_Exercise data_:
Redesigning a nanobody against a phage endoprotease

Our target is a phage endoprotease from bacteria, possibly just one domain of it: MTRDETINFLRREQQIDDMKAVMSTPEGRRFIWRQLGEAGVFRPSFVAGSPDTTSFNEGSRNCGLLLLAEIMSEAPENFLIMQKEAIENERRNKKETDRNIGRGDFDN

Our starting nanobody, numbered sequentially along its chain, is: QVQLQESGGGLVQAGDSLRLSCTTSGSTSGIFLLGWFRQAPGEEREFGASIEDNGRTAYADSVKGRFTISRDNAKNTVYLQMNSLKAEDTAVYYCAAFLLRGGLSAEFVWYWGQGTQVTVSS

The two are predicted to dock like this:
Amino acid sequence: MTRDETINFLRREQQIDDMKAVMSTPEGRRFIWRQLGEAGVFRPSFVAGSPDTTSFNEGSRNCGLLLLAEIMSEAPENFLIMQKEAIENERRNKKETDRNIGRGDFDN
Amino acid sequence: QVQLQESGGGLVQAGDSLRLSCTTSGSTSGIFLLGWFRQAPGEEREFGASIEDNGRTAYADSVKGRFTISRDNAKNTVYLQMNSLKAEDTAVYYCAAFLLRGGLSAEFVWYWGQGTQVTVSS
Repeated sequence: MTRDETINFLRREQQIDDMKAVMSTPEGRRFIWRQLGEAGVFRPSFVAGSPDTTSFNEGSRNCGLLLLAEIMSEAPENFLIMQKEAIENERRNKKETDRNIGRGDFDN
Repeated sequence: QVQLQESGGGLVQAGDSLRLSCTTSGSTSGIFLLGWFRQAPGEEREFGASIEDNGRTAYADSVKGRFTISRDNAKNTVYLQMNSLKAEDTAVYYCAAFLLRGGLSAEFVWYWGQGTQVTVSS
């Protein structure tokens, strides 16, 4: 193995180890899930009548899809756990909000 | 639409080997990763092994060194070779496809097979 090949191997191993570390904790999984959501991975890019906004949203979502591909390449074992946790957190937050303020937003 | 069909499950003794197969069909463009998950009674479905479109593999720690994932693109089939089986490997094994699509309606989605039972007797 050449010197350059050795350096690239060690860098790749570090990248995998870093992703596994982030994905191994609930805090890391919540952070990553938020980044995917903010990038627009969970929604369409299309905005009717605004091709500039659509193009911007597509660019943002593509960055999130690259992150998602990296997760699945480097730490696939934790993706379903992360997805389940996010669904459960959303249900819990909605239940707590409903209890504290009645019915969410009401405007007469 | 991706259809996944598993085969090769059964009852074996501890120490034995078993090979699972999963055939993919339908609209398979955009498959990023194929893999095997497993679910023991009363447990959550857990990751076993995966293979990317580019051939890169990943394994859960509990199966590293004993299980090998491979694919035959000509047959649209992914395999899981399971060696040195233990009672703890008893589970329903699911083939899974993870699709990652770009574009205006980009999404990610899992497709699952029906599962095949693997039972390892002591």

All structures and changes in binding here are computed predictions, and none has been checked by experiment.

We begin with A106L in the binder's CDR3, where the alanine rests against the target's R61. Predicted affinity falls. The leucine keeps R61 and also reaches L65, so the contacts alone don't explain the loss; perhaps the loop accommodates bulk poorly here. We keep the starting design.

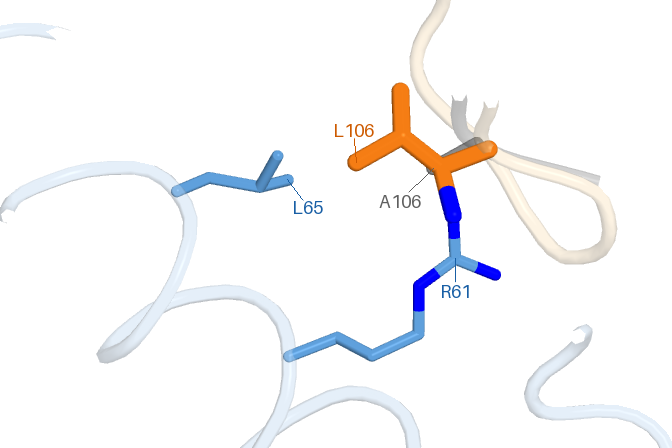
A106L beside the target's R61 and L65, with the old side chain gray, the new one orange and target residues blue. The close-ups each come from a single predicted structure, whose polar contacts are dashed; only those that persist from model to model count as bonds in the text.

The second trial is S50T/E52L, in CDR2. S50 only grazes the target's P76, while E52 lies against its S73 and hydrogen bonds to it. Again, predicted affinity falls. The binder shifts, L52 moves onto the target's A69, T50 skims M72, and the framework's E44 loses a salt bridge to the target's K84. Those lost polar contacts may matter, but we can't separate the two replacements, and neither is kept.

_Exercise_:
Leave the pictures out and output the rest of the listing exactly.

_Task response_:
Redesigning a nanobody against a phage endoprotease

Our target is a phage endoprotease from bacteria, possibly just one domain of it: MTRDETINFLRREQQIDDMKAVMSTPEGRRFIWRQLGEAGVFRPSFVAGSPDTTSFNEGSRNCGLLLLAEIMSEAPENFLIMQKEAIENERRNKKETDRNIGRGDFDN

Our starting nanobody, numbered sequentially along its chain, is: QVQLQESGGGLVQAGDSLRLSCTTSGSTSGIFLLGWFRQAPGEEREFGASIEDNGRTAYADSVKGRFTISRDNAKNTVYLQMNSLKAEDTAVYYCAAFLLRGGLSAEFVWYWGQGTQVTVSS

The two are predicted to dock like this:
Amino acid sequence: MTRDETINFLRREQQIDDMKAVMSTPEGRRFIWRQLGEAGVFRPSFVAGSPDTTSFNEGSRNCGLLLLAEIMSEAPENFLIMQKEAIENERRNKKETDRNIGRGDFDN
Amino acid sequence: QVQLQESGGGLVQAGDSLRLSCTTSGSTSGIFLLGWFRQAPGEEREFGASIEDNGRTAYADSVKGRFTISRDNAKNTVYLQMNSLKAEDTAVYYCAAFLLRGGLSAEFVWYWGQGTQVTVSS
Repeated sequence: MTRDETINFLRREQQIDDMKAVMSTPEGRRFIWRQLGEAGVFRPSFVAGSPDTTSFNEGSRNCGLLLLAEIMSEAPENFLIMQKEAIENERRNKKETDRNIGRGDFDN
Repeated sequence: QVQLQESGGGLVQAGDSLRLSCTTSGSTSGIFLLGWFRQAPGEEREFGASIEDNGRTAYADSVKGRFTISRDNAKNTVYLQMNSLKAEDTAVYYCAAFLLRGGLSAEFVWYWGQGTQVTVSS
């Protein structure tokens, strides 16, 4: 193995180890899930009548899809756990909000 | 639409080997990763092994060194070779496809097979 090949191997191993570390904790999984959501991975890019906004949203979502591909390449074992946790957190937050303020937003 | 069909499950003794197969069909463009998950009674479905479109593999720690994932693109089939089986490997094994699509309606989605039972007797 050449010197350059050795350096690239060690860098790749570090990248995998870093992703596994982030994905191994609930805090890391919540952070990553938020980044995917903010990038627009969970929604369409299309905005009717605004091709500039659509193009911007597509660019943002593509960055999130690259992150998602990296997760699945480097730490696939934790993706379903992360997805389940996010669904459960959303249900819990909605239940707590409903209890504290009645019915969410009401405007007469 | 991706259809996944598993085969090769059964009852074996501890120490034995078993090979699972999963055939993919339908609209398979955009498959990023194929893999095997497993679910023991009363447990959550857990990751076993995966293979990317580019051939890169990943394994859960509990199966590293004993299980090998491979694919035959000509047959649209992914395999899981399971060696040195233990009672703890008893589970329903699911083939899974993870699709990652770009574009205006980009999404990610899992497709699952029906599962095949693997039972390892002591």

All structures and changes in binding here are computed predictions, and none has been checked by experiment.

We begin with A106L in the binder's CDR3, where the alanine rests against the target's R61. Predicted affinity falls. The leucine keeps R61 and also reaches L65, so the contacts alone don't explain the loss; perhaps the loop accommodates bulk poorly here. We keep the starting design.

A106L beside the target's R61 and L65, with the old side chain gray, the new one orange and target residues blue. The close-ups each come from a single predicted structure, whose polar contacts are dashed; only those that persist from model to model count as bonds in the text.

The second trial is S50T/E52L, in CDR2. S50 only grazes the target's P76, while E52 lies against its S73 and hydrogen bonds to it. Again, predicted affinity falls. The binder shifts, L52 moves onto the target's A69, T50 skims M72, and the framework's E44 loses a salt bridge to the target's K84. Those lost polar contacts may matter, but we can't separate the two replacements, and neither is kept.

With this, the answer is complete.